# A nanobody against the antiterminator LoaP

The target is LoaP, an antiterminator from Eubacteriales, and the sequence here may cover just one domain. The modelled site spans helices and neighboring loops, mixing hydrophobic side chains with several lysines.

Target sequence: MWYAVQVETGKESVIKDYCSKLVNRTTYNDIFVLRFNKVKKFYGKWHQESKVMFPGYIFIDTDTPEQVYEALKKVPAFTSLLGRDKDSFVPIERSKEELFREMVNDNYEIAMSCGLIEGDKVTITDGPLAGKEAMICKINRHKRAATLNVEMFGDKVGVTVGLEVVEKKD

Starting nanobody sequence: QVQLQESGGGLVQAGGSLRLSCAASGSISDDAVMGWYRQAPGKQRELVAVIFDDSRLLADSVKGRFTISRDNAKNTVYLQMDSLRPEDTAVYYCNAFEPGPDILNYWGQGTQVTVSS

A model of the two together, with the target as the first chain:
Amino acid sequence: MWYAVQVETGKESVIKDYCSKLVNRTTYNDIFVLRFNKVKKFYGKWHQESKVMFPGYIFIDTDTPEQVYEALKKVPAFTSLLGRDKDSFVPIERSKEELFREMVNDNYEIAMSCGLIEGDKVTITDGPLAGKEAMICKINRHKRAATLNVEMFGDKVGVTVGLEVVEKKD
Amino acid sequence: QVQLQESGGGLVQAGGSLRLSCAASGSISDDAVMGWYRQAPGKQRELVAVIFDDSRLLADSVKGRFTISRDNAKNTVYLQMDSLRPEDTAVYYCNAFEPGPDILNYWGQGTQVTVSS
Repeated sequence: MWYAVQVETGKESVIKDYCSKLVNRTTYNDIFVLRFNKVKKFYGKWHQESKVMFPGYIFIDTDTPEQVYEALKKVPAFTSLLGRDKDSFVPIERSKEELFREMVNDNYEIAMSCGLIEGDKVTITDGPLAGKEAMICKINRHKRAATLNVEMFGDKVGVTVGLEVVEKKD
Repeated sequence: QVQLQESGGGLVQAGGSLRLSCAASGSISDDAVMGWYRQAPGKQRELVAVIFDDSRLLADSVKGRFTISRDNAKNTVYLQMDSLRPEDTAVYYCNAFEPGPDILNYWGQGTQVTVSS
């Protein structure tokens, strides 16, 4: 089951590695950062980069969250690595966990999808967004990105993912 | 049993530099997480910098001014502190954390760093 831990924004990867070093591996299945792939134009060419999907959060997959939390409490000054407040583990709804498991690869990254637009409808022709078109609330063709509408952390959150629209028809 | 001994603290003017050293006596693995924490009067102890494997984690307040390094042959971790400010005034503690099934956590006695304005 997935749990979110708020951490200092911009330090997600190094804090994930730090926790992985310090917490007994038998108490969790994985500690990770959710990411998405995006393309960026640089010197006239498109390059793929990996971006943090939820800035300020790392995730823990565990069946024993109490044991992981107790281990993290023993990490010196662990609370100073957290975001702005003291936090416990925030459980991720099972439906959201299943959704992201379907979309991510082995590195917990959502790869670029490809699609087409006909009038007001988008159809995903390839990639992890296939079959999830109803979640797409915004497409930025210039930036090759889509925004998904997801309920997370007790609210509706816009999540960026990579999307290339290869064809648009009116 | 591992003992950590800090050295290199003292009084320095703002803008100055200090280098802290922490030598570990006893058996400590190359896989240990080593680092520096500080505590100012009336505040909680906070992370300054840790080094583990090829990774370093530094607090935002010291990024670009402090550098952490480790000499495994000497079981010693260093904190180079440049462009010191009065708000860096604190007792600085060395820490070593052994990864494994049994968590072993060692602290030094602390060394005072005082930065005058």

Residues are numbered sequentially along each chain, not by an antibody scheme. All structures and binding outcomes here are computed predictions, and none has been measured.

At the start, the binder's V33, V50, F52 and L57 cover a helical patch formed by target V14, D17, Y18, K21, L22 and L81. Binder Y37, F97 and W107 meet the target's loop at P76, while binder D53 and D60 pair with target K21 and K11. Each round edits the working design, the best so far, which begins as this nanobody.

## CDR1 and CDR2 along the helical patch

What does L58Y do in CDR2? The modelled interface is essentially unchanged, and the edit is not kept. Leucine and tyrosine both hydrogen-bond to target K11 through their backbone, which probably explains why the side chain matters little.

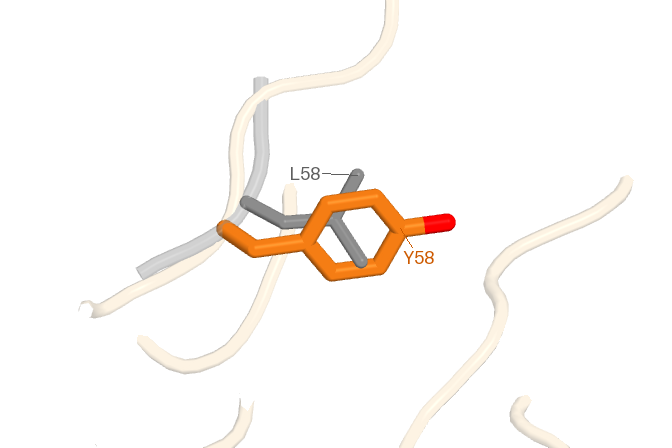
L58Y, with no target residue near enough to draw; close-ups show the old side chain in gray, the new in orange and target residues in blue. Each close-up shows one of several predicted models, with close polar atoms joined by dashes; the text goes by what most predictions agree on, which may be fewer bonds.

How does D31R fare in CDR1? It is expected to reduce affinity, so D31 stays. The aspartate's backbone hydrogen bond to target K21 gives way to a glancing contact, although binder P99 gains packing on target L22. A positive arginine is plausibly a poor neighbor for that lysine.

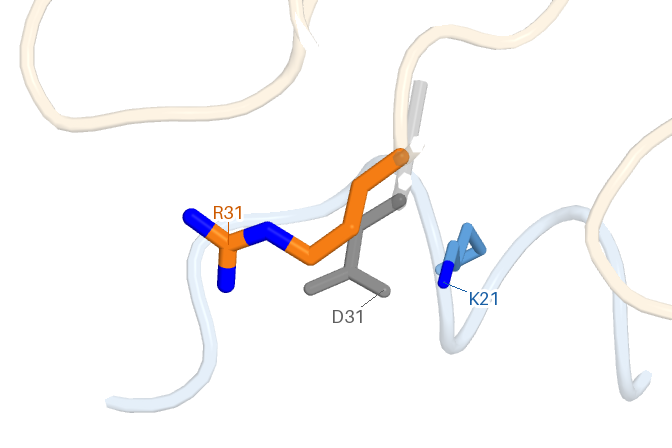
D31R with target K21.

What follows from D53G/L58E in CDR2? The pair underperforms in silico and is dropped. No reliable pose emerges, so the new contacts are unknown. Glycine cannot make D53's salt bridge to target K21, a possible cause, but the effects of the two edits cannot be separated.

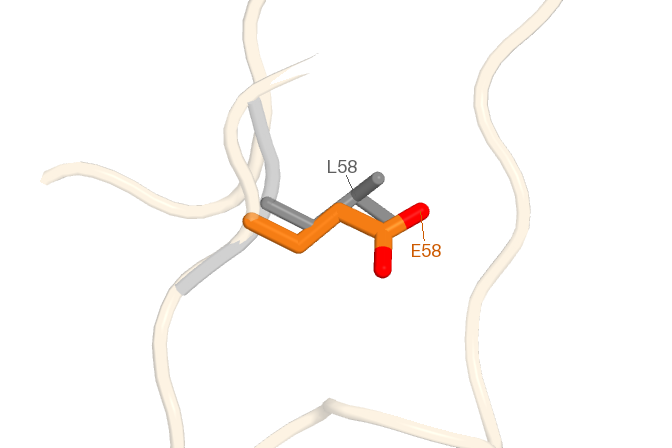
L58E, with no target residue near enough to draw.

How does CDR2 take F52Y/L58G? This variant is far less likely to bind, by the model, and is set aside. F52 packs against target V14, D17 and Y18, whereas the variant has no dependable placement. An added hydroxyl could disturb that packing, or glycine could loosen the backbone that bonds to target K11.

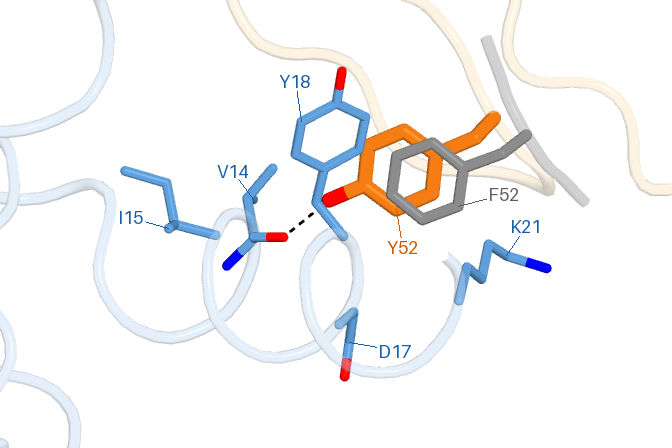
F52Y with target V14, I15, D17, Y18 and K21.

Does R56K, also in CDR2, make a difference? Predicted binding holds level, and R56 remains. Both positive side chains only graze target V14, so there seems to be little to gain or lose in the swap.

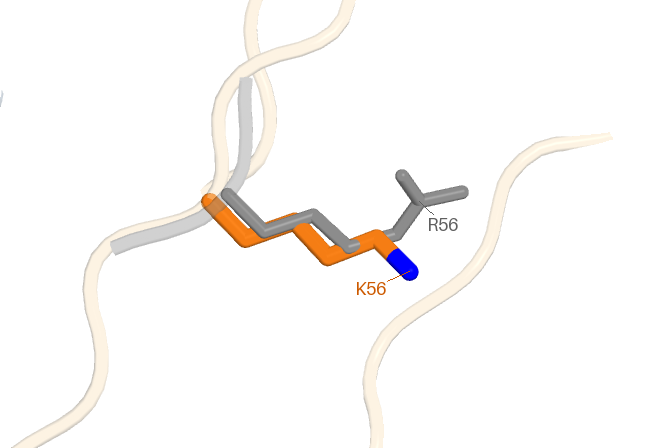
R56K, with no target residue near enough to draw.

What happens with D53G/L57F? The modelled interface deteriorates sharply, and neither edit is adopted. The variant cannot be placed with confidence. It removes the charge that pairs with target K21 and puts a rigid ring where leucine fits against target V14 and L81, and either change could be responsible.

######

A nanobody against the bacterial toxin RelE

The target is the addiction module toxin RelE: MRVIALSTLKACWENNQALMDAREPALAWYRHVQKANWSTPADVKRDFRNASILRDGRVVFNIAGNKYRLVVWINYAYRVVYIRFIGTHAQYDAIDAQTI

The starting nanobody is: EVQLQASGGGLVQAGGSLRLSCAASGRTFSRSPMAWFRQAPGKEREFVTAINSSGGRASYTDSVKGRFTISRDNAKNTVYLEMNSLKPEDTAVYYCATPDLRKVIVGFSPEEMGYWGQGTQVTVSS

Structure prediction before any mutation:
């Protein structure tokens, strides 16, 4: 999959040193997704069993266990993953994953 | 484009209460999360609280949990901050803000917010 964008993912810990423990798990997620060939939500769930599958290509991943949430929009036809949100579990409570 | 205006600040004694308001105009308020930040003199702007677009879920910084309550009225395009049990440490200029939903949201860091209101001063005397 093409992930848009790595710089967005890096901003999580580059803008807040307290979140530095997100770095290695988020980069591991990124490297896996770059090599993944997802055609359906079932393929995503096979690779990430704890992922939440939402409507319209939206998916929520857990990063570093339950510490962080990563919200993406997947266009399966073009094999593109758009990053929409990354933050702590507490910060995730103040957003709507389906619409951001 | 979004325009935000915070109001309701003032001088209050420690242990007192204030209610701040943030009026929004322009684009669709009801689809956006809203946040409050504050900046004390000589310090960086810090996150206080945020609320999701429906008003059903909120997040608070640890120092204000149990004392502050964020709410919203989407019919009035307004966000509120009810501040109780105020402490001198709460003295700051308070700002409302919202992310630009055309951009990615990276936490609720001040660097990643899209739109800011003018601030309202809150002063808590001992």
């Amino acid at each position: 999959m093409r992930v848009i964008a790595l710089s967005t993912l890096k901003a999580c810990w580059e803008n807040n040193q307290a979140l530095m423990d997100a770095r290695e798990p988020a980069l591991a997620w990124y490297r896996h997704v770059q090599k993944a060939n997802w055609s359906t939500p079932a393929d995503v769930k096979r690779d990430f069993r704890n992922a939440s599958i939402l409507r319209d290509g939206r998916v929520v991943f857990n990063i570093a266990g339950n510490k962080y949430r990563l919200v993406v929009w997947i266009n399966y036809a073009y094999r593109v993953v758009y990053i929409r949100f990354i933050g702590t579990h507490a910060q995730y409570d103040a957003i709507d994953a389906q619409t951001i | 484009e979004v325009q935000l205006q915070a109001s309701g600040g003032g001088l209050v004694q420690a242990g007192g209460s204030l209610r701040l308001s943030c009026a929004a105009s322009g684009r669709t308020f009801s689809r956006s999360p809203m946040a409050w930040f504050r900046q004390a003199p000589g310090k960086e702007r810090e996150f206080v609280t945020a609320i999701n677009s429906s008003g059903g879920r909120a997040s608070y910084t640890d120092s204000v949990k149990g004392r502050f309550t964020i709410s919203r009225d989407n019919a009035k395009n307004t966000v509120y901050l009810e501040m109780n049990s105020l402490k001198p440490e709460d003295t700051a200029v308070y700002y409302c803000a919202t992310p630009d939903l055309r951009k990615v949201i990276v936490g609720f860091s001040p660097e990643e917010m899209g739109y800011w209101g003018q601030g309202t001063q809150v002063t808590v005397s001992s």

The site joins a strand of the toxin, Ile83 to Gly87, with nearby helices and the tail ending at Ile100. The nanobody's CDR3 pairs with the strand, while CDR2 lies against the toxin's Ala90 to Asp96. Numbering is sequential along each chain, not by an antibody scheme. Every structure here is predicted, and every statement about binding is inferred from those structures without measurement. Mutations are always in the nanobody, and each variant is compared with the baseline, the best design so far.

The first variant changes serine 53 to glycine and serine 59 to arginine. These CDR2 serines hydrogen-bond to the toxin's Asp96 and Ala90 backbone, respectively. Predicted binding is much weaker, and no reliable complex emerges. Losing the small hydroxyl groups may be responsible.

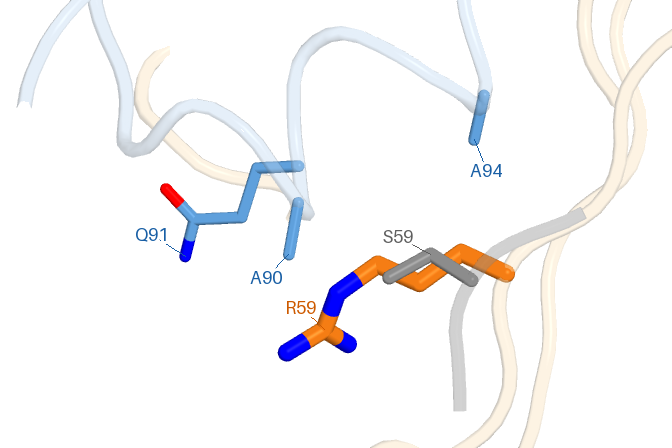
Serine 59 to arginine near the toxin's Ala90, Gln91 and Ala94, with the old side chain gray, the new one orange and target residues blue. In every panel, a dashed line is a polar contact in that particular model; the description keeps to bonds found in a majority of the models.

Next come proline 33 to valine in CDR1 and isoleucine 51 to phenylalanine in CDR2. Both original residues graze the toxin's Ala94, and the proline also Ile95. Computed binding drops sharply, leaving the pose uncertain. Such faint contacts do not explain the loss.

######

-- REQUIRED WORK --
Scan the listing above. Gather each line that contains the word "QVQLQESGGGLVQAGGSLRLSCAASGSISDDAVMGWYRQAPGKQRELVAVIFDDSRLLADSVKGRFTISRDNAKNTVYLQMDSLRPEDTAVYYCNAFEPGPDILNYWGQGTQVTVSS".

-- TASK RESPONSE --
Starting nanobody sequence: QVQLQESGGGLVQAGGSLRLSCAASGSISDDAVMGWYRQAPGKQRELVAVIFDDSRLLADSVKGRFTISRDNAKNTVYLQMDSLRPEDTAVYYCNAFEPGPDILNYWGQGTQVTVSS
Amino acid sequence: QVQLQESGGGLVQAGGSLRLSCAASGSISDDAVMGWYRQAPGKQRELVAVIFDDSRLLADSVKGRFTISRDNAKNTVYLQMDSLRPEDTAVYYCNAFEPGPDILNYWGQGTQVTVSS
Repeated sequence: QVQLQESGGGLVQAGGSLRLSCAASGSISDDAVMGWYRQAPGKQRELVAVIFDDSRLLADSVKGRFTISRDNAKNTVYLQMDSLRPEDTAVYYCNAFEPGPDILNYWGQGTQVTVSS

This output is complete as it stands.